<<<<

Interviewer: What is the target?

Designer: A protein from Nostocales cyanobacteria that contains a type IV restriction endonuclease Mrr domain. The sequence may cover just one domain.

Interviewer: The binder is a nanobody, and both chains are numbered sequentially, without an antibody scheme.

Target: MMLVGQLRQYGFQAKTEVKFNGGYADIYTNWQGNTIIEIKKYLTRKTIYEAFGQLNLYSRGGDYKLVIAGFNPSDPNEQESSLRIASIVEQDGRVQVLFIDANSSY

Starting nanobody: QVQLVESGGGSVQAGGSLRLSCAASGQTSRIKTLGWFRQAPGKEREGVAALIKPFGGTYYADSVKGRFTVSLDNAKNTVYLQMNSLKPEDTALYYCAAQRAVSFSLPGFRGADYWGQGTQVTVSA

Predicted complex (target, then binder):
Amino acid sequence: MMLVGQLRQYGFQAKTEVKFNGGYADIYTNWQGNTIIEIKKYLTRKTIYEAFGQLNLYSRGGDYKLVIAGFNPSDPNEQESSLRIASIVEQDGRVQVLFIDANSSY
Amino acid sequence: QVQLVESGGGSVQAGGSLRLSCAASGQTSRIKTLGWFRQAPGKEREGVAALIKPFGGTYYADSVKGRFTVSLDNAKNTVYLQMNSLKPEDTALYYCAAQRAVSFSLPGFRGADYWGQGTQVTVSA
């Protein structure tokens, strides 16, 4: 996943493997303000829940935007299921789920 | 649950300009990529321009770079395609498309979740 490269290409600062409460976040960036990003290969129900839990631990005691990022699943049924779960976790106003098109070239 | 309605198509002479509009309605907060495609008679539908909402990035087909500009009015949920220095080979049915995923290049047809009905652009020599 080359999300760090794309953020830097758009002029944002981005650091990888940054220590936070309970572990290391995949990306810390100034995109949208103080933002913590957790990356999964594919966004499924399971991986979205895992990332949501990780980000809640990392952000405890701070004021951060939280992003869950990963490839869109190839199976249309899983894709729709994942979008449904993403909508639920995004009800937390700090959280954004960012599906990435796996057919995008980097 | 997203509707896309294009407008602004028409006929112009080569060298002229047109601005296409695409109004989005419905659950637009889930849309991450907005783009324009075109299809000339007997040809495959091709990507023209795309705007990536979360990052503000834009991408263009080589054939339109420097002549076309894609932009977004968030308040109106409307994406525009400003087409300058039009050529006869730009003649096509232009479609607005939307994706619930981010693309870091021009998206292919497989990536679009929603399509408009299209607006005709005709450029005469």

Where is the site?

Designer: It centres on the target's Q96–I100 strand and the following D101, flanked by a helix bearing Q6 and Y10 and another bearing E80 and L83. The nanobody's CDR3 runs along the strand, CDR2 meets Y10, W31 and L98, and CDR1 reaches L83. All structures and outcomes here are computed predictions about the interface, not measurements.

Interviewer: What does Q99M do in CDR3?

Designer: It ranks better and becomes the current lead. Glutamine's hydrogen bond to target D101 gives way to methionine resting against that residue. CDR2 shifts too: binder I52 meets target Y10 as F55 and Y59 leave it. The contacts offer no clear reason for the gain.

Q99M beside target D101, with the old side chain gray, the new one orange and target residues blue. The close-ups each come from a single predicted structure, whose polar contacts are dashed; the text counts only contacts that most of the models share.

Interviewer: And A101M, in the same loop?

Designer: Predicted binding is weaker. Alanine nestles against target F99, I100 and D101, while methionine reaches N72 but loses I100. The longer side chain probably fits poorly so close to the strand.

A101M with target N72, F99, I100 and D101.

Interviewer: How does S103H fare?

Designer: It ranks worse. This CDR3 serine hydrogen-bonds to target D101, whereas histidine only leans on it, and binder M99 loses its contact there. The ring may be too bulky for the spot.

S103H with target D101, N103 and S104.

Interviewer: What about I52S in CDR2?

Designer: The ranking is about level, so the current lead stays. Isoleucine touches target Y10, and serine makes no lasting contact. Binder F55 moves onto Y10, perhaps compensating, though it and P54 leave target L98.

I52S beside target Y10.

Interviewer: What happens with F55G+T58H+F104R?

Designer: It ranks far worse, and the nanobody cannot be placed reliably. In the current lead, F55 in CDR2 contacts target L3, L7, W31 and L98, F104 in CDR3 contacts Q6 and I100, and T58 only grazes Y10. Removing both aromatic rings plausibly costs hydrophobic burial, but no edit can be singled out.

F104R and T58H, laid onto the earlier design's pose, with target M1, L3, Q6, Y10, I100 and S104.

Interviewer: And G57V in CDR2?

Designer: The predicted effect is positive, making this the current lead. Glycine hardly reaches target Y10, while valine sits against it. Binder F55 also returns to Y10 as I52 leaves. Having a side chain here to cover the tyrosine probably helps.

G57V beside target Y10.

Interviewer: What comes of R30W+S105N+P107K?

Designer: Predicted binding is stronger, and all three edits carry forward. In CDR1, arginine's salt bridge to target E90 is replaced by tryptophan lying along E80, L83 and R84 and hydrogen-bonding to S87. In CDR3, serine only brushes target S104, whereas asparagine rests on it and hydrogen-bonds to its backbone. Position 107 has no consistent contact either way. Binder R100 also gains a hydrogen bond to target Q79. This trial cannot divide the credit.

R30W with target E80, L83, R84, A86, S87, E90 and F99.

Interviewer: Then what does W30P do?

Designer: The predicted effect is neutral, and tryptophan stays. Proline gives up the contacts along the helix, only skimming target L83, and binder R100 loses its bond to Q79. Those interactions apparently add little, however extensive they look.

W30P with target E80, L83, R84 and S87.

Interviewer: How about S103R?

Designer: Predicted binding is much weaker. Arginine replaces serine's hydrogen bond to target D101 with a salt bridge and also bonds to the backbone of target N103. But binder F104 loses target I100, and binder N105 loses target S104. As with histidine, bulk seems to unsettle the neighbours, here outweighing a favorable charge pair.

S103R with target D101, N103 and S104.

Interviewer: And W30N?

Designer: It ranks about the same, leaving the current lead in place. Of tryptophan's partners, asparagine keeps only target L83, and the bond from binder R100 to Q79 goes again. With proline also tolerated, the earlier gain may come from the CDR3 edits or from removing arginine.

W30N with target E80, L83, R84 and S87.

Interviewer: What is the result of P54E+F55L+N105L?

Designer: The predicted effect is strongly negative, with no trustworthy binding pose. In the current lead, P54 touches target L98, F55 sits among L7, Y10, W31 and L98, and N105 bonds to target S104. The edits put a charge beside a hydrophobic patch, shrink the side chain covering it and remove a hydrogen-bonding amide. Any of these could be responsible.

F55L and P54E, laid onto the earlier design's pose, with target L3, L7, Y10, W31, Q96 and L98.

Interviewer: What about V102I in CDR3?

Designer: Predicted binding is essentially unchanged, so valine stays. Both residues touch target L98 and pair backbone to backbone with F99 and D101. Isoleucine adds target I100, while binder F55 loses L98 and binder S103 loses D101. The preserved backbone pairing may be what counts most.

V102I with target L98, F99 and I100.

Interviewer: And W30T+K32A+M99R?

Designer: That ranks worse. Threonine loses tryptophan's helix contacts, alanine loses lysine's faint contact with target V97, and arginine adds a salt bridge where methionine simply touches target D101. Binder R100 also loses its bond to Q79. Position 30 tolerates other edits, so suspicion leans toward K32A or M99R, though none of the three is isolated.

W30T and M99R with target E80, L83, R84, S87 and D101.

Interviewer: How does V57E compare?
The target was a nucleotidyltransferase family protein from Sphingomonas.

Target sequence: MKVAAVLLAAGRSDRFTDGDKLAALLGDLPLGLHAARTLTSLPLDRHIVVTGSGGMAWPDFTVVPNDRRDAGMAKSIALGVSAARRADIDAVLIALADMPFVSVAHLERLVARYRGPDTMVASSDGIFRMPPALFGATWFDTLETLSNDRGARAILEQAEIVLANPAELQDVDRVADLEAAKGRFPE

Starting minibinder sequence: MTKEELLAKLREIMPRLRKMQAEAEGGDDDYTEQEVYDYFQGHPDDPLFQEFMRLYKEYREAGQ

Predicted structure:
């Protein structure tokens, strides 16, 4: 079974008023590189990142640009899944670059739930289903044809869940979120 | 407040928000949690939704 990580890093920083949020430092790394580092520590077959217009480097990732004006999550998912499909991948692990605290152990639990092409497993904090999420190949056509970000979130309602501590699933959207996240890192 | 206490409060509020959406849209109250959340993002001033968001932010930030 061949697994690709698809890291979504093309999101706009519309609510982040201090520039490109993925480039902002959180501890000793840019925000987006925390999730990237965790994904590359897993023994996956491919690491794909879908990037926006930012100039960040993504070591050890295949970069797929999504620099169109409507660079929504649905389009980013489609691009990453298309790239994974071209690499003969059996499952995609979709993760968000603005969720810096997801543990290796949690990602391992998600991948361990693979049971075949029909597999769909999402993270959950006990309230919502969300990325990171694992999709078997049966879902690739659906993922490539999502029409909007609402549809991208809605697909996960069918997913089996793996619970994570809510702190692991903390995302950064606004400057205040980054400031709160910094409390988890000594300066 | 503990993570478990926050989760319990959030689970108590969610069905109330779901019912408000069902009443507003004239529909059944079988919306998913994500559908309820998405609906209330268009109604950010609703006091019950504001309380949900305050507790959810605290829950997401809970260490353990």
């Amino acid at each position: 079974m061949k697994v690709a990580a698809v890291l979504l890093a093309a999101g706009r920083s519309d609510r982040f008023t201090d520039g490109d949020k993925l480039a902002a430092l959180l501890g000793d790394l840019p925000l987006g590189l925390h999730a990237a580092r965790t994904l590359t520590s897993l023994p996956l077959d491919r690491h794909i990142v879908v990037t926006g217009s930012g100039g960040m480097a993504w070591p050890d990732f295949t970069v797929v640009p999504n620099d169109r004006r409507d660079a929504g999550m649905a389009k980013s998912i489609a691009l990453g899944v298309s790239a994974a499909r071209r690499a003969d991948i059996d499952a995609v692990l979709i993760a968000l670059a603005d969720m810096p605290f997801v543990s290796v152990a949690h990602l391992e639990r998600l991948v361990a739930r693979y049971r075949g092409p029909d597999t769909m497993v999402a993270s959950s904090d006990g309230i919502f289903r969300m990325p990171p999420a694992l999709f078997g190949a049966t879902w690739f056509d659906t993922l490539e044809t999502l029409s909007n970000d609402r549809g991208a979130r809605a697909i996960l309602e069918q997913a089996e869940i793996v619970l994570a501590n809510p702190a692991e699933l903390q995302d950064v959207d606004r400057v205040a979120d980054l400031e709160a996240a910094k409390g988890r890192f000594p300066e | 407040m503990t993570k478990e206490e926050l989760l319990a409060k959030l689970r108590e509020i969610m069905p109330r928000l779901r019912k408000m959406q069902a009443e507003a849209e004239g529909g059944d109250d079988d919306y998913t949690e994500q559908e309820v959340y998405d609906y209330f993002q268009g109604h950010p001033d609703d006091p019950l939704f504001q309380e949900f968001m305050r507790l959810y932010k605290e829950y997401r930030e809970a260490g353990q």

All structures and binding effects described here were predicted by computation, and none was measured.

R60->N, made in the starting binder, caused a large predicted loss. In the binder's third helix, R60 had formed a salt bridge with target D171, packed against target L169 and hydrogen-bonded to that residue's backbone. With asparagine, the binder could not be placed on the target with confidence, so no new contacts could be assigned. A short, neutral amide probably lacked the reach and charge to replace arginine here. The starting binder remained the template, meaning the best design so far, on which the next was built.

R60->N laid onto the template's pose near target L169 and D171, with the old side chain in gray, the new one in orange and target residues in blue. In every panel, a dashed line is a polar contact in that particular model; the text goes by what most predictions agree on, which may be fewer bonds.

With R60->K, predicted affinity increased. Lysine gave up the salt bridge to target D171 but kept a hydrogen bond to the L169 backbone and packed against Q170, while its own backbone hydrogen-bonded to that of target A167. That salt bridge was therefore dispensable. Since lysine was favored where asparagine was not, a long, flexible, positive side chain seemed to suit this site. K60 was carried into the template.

>>>>

WHAT TO DO – Beginning with the first line of the entries, repeat each line exactly until you have reproduced the one containing "Interviewer: The binder", and add nothing further.

FINAL ANSWER –
Interviewer: What is the target?

Designer: A protein from Nostocales cyanobacteria that contains a type IV restriction endonuclease Mrr domain. The sequence may cover just one domain.

Interviewer: The binder is a nanobody, and both chains are numbered sequentially, without an antibody scheme.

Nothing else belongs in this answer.